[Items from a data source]
=== Section Start ===
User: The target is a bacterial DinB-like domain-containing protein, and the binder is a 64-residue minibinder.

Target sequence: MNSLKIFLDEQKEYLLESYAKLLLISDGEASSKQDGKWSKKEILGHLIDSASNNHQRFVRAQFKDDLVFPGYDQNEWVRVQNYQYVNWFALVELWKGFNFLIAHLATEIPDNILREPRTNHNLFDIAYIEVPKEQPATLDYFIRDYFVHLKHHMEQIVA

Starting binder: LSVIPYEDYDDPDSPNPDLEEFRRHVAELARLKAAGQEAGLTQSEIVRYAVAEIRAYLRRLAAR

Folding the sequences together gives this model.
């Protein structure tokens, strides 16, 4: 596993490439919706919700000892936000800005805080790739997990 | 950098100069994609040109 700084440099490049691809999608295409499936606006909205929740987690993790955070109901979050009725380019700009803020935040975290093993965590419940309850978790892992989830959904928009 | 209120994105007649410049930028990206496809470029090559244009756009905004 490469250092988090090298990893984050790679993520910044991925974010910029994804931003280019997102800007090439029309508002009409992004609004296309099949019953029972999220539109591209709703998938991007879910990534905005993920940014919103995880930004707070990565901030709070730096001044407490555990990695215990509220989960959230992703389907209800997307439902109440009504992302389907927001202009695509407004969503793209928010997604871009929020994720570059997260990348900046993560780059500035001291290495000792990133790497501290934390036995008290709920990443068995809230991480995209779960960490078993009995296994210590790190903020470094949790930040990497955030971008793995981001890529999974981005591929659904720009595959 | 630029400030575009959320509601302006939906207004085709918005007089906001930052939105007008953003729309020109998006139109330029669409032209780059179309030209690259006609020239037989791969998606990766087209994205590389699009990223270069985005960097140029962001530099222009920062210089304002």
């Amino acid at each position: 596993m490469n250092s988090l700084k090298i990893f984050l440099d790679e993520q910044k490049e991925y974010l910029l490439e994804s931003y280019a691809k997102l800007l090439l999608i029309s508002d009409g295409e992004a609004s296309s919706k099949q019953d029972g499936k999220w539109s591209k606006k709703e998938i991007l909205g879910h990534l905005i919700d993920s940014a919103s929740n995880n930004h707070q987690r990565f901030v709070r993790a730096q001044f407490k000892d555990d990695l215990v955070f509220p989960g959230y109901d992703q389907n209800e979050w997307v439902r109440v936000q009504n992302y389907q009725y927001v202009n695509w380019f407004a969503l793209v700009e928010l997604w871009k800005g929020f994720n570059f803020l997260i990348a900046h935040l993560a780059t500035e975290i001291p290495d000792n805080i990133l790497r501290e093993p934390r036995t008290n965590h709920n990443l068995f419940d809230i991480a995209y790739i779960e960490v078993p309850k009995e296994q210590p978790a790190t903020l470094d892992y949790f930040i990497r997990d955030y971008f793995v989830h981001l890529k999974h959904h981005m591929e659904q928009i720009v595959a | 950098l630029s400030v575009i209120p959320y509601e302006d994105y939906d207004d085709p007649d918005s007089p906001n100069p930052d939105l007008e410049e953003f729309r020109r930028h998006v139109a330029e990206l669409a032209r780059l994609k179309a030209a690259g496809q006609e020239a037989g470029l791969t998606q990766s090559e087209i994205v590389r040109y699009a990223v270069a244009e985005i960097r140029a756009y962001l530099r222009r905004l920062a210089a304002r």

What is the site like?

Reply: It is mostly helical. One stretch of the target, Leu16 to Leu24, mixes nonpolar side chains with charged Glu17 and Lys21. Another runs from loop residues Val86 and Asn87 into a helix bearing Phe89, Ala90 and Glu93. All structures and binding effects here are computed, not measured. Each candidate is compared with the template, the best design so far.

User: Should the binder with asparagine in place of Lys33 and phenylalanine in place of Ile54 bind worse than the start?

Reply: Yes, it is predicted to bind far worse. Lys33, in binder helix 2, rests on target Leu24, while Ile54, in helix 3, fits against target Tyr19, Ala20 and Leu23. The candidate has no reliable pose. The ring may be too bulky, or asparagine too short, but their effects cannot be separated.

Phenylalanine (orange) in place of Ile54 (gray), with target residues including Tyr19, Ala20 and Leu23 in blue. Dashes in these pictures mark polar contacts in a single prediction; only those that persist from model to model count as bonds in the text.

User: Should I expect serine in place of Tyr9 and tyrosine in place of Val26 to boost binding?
=== Section End ===
=== Section Start ===
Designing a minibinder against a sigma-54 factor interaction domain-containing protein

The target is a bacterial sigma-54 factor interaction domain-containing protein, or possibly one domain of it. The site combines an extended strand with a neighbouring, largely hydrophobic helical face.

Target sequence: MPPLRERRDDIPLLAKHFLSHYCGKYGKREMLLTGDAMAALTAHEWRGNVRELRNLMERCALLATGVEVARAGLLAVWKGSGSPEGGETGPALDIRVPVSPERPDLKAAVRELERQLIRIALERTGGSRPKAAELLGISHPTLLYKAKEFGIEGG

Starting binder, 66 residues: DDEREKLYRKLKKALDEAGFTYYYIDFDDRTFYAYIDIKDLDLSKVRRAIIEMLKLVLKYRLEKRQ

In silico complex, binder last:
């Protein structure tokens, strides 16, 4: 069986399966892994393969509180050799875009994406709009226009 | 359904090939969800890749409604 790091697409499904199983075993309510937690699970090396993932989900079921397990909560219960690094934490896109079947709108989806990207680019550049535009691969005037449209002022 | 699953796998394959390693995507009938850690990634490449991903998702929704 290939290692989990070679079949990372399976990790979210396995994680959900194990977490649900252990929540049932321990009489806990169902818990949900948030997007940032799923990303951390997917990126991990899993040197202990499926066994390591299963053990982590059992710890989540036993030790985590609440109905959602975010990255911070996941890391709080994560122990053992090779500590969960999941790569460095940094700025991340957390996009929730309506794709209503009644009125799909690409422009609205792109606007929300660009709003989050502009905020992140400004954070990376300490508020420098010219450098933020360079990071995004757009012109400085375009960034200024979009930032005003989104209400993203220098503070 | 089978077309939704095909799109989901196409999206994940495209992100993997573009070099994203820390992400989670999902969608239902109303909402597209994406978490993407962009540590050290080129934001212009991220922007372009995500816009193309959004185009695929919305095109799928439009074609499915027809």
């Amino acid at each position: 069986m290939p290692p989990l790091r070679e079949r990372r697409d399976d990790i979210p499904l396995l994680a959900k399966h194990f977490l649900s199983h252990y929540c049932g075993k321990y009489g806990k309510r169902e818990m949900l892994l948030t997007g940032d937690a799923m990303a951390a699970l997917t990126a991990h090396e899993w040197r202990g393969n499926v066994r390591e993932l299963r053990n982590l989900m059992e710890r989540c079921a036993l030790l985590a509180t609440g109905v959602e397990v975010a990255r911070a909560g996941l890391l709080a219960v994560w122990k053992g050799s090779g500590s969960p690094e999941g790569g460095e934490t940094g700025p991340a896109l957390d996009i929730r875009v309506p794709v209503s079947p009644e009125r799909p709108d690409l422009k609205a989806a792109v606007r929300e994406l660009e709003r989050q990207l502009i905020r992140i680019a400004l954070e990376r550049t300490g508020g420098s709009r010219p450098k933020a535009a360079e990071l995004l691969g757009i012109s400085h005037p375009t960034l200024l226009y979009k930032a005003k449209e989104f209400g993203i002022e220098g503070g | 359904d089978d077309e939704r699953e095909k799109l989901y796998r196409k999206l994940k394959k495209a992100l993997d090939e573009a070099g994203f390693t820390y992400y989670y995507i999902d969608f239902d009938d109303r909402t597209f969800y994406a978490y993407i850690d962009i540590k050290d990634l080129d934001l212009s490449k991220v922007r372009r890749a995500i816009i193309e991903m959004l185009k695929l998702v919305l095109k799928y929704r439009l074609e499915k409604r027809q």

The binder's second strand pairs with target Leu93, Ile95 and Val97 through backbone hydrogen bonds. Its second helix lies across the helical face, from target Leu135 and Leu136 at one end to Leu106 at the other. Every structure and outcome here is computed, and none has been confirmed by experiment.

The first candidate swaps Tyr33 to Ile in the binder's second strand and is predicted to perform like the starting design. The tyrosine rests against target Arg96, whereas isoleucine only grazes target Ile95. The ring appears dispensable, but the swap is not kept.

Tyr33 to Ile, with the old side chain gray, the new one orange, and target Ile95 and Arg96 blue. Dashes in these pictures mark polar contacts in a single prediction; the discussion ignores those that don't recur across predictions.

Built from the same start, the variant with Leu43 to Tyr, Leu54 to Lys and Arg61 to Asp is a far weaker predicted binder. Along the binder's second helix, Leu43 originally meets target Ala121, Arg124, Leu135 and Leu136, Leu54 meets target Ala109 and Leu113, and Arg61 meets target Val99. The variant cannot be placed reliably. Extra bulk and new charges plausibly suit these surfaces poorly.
=== Section End ===
=== Section Start ===
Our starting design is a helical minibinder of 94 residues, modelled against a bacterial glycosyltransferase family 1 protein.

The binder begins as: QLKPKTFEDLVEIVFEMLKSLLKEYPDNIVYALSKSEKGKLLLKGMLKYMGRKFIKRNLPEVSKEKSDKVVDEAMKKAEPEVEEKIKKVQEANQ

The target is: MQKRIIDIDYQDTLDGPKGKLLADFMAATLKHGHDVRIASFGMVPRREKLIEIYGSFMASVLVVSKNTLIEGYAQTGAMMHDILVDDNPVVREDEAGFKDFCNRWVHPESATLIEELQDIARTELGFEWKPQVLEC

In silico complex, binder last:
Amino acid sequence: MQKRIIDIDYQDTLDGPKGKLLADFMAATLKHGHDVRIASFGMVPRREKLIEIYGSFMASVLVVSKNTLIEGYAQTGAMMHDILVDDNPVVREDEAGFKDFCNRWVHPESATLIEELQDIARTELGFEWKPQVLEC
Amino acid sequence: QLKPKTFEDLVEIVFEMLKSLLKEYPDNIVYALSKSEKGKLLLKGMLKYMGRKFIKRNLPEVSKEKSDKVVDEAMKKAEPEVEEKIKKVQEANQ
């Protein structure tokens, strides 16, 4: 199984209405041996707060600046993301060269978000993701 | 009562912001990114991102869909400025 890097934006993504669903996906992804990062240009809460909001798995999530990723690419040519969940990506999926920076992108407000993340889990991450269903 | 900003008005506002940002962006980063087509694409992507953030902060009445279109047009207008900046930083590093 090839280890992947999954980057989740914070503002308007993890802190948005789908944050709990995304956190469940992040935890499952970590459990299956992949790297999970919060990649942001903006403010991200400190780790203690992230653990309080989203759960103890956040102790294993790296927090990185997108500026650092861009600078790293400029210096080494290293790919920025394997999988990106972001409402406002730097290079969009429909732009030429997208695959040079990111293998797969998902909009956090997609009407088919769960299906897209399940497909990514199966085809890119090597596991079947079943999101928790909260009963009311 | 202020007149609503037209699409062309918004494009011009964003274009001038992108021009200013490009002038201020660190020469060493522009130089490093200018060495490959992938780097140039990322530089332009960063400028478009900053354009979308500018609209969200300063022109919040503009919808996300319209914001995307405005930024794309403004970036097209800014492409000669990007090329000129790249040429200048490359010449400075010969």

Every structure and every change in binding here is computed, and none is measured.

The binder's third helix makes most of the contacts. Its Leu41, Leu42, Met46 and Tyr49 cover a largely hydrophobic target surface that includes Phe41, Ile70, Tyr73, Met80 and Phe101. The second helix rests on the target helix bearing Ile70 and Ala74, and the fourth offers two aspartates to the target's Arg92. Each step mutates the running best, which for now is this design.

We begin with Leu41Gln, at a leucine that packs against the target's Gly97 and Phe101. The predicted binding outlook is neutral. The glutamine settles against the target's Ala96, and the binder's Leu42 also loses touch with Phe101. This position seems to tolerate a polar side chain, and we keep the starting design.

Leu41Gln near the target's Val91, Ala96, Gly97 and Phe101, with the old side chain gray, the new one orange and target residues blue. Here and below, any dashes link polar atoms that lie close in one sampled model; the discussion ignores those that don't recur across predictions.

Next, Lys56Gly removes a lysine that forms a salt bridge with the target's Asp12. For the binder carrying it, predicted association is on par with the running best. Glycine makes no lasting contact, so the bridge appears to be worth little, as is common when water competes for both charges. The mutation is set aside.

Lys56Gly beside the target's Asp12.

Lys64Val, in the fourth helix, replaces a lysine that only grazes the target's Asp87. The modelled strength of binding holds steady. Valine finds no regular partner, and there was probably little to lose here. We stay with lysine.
=== Section End ===
ASSIGNED TASK. Answer with nothing but the count of lines in the entries that hold the word "lysine".

FINAL ANSWER. 2